Una risata esplosiva scosse il torace del nano. «Solo quelli che sono caduti dalle sedie per il troppo ridere. Un drago che si ubriaca e stramazza! Sono sicuro che ci comporranno qualche ballata che sarà cantata per decenni.» Saphira smosse le ali e distolse lo sguardo altezzosa. «Abbiamo pensato che fosse meglio lasciarti qui, dato che non potevamo muoverti, Saphira. Il cuoco è andato su tutte le furie... temeva che avresti prosciugato tutta la sua migliore riserva, oltre i quattro barili che ti eri già scolata.»
E tu una volta hai rimproverato me per aver bevuto! Se mi fossi scolato quattro barili, sarei morto! Questo perché non sei un drago.
Orik spinse un fagotto d'indumenti fra le braccia di Eragon. «Tieni, mettiti questi. Sono più appropriati per un funerale che non quelli che indossi. Ma sbrigati, non ci resta molto tempo.» Eragon si affannò a vestirsi: indossò un'ampia blusa bianca stretta ai polsi, pantaloni scuri, una tunica rossa con fitti ricami d'oro, un paio di lucidi stivali neri e un mantello svolazzante che si allacciò alla gola con una spilla borchiata. Zar'roc era legata a una cintura decorata invece che alla solita striscia di pelle.
Eragon si spruzzò acqua sul viso e cercò di ravviarsi i capelli. Orik spinse lui e Saphira fuori dalla sala dei banchetti, verso il cancello sud di Tronjheim. «Dobbiamo partire da lì» spiegò, muovendosi con sorprendente rapidità sulle gambette tozze, «perché è dove il corteo con il corpo di Ajihad si è fermato tre giorni fa. Il suo viaggio verso la tomba non può essere interrotto, altrimenti il suo spirito non troverà riposo.»
Che strana usanza, commentò Saphira.
Eragon annuì, notando una lieve incertezza nella sua andatura.

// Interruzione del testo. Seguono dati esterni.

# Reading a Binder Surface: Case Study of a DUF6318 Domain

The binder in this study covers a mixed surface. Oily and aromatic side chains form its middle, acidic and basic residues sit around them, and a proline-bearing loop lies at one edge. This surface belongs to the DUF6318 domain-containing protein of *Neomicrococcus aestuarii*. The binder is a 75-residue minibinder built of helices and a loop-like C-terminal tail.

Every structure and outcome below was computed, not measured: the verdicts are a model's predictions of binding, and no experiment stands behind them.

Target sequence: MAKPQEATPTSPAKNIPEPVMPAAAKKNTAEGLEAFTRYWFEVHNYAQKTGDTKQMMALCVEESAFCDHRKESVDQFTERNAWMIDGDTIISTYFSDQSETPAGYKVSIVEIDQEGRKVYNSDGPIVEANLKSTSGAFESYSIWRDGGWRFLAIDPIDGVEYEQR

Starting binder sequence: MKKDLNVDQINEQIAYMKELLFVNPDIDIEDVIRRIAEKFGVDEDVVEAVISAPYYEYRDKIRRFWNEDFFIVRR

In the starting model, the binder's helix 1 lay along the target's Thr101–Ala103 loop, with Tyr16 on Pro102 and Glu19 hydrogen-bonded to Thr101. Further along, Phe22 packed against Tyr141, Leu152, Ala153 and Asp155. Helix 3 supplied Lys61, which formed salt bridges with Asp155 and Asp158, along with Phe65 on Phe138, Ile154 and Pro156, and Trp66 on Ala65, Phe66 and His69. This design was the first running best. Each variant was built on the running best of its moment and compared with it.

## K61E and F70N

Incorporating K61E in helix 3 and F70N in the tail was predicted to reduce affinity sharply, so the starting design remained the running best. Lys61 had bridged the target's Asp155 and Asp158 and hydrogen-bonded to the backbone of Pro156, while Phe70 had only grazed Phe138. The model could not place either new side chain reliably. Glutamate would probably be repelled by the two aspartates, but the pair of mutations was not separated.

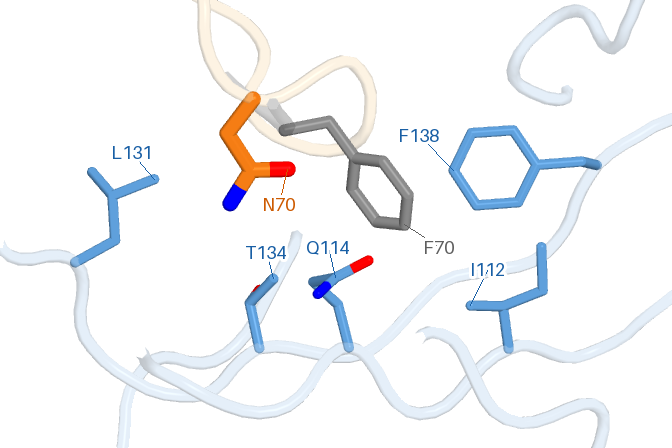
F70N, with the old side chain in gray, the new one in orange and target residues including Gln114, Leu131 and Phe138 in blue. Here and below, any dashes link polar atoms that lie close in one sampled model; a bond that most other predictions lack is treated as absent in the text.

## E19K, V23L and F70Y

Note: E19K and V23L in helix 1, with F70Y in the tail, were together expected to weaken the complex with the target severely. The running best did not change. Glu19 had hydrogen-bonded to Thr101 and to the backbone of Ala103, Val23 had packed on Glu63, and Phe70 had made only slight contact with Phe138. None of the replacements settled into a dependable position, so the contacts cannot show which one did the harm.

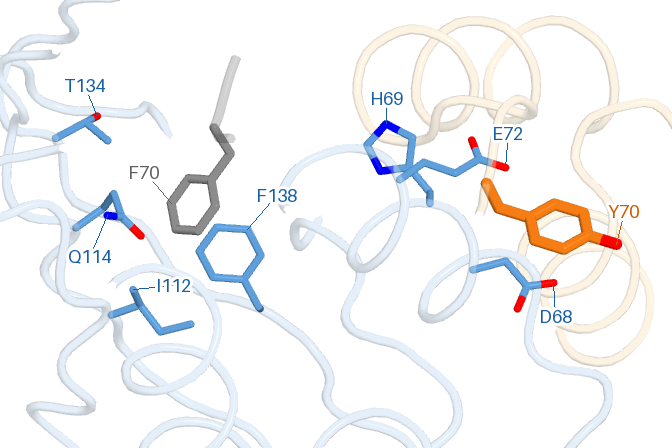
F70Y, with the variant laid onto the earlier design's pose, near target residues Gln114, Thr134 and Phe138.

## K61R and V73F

A Carvahall di solito le persone venivano seppellite nelle proprie fattorie, oppure, se vivevano al villaggio, in un piccolo cimitero. Gli unici rituali che accompagnavano la cerimonia erano la recitazione di alcune strofe
tratte da famose ballate e, più tardi, un banchetto funebre per i parenti e gli amici. Ce la farai a resistere per tutto il funerale? chiese Eragon, quando Saphira vacillò di nuovo.
La dragonessa diede in un ghigno sommesso. Sì, e anche per la nomina di Nasuada, ma poi avrò bisogno di dormire. Dannato idromele!